雨桐今天还是夜班,因为下午还要陪舒骏去荡舟,便跟护士交代了几句,回家休息去了。舒骏一个人靠在床背上,心烦意乱翻着书,眼睛盯着字行,心思却不知道飘到哪里去了。他时不时停下,从枕头底下摸出那条项链,偷偷看一眼,像是在确认什么珍贵的东西还在。他盯着那颗小小的坠子,嘴角不自觉地浮起一丝笑意,随即又警觉地收了回去,迅速把项链藏起来,仿佛怕被谁窥破了心事。就在这时,门外响起了敲门声。
“请进。”舒骏迅速调整好表情,把项链塞进枕头下面。
“舒骏,我回来啦,想死叔叔了。”随着一声粗犷洪亮的嗓音,一个高大的身影闪了进来,带着一股外面的风尘气。舒骏眼睛一亮,一骨碌下了床,三步并作两步扑上去,一把抱住来人:“德彪叔,我也想您呢!”

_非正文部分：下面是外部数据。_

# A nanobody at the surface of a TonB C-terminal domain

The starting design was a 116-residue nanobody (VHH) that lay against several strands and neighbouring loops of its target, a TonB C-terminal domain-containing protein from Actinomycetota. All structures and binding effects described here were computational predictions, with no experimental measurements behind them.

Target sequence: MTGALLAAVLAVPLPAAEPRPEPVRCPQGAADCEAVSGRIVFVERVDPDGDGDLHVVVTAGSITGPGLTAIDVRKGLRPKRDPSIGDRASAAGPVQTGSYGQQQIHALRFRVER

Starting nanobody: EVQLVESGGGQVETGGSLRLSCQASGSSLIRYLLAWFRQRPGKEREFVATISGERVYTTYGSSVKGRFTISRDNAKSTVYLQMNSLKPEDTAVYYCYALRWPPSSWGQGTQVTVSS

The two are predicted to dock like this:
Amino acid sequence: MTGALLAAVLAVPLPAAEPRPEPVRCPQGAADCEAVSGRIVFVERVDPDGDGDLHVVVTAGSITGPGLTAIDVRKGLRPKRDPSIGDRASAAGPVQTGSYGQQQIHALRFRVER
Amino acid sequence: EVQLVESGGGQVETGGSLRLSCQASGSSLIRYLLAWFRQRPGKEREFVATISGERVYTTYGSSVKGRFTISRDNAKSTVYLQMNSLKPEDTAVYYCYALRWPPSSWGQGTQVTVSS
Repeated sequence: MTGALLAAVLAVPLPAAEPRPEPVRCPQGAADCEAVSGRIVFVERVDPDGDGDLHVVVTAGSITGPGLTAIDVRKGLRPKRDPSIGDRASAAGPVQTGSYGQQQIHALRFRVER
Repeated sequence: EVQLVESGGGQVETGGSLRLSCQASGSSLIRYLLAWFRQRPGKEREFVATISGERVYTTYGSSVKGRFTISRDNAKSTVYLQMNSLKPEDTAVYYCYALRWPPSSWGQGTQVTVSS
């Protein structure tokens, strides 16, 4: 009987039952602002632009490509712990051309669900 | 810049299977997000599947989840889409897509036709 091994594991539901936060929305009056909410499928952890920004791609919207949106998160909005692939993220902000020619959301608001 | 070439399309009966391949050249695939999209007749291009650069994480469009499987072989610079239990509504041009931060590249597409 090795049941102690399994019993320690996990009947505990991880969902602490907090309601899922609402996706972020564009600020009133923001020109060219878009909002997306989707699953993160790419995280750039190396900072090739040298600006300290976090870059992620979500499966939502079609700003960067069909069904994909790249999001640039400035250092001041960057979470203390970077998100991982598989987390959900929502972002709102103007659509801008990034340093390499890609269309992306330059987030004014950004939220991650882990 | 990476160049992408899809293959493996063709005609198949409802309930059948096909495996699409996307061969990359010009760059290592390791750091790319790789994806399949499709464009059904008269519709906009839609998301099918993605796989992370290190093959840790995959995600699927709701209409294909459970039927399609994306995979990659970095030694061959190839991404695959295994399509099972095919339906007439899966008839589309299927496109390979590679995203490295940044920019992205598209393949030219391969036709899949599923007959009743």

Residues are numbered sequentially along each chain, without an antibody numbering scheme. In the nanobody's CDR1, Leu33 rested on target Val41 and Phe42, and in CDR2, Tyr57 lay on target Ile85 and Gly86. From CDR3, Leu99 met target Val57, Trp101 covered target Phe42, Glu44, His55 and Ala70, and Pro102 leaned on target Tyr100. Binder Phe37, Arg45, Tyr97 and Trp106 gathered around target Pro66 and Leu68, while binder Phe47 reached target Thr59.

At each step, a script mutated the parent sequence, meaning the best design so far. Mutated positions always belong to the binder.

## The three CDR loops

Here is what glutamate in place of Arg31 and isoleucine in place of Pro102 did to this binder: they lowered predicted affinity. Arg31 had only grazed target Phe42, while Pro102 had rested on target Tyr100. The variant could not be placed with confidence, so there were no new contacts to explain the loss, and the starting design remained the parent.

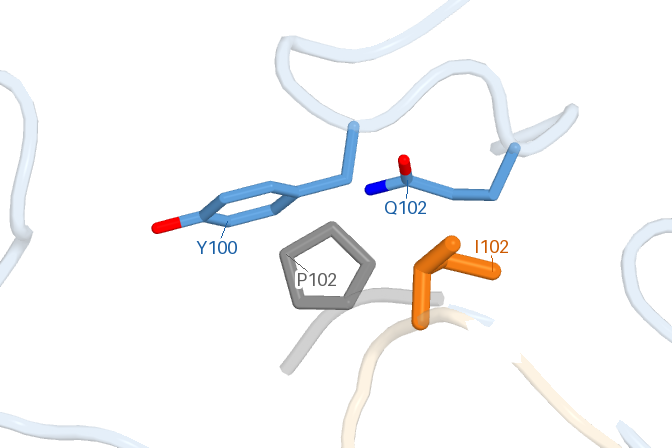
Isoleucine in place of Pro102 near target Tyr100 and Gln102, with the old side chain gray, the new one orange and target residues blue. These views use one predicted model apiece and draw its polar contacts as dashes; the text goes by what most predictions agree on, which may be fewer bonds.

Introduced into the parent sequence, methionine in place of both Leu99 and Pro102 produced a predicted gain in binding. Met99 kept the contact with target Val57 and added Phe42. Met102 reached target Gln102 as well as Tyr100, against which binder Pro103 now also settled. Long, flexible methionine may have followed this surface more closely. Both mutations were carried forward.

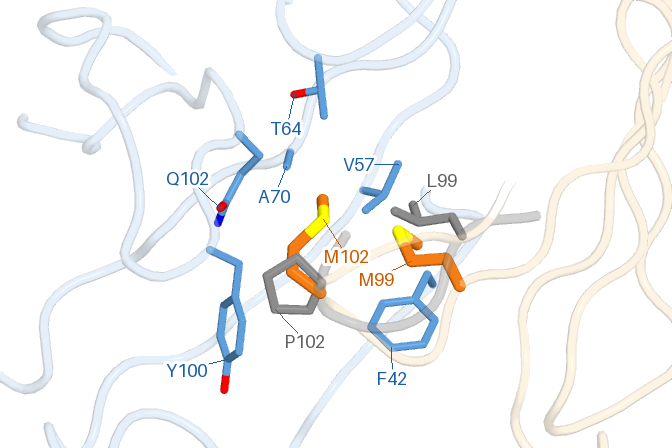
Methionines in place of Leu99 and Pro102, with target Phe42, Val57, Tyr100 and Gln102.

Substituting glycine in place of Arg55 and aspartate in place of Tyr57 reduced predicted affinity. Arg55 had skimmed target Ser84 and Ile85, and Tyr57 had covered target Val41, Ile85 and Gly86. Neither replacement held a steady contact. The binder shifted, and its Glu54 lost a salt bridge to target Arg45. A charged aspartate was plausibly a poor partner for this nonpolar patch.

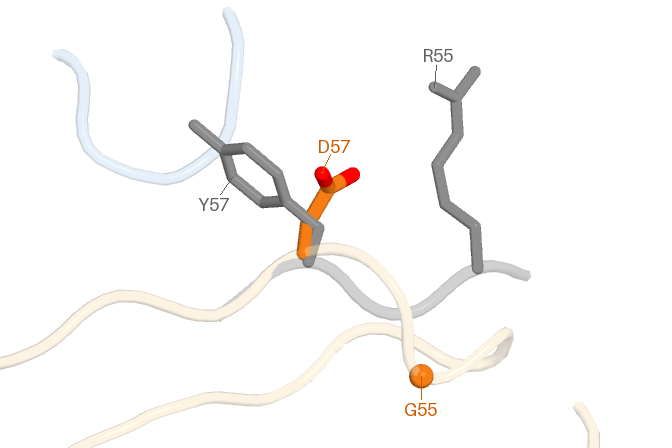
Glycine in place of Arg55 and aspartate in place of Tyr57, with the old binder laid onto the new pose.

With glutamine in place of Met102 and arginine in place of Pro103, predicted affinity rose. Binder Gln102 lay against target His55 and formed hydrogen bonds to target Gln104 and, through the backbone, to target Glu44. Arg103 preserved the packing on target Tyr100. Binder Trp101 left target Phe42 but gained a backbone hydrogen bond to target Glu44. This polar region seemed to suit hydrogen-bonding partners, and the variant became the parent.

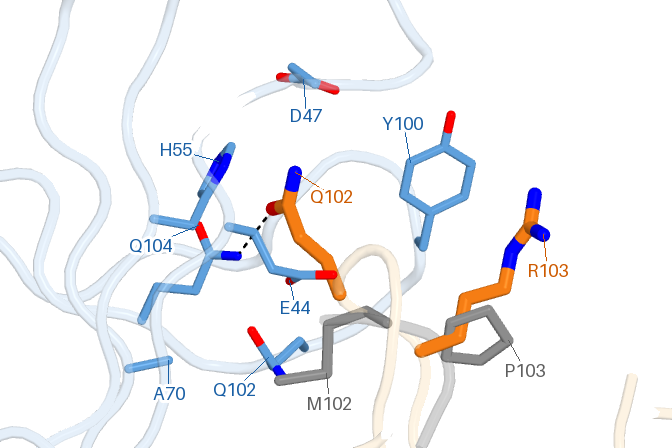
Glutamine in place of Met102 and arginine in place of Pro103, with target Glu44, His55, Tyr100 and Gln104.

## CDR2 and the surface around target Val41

来人正是在草房后偷听的大汉,李德彪。他是公司元老级的人物,从创业初期就跟着老板打江山,目前担任行政副总,管着一摊子繁杂事务。除此之外,他还有另一个身份,舒骏的武术家教。李德彪四十多岁,至今未婚,把全部精力都扑在了工作和这个“侄子”身上,对舒骏视同己出,疼爱得不行。他身材魁梧,练过正宗的外家拳,一双手掌厚实有力,拍在肩膀上能让人感觉到沉甸甸的关爱。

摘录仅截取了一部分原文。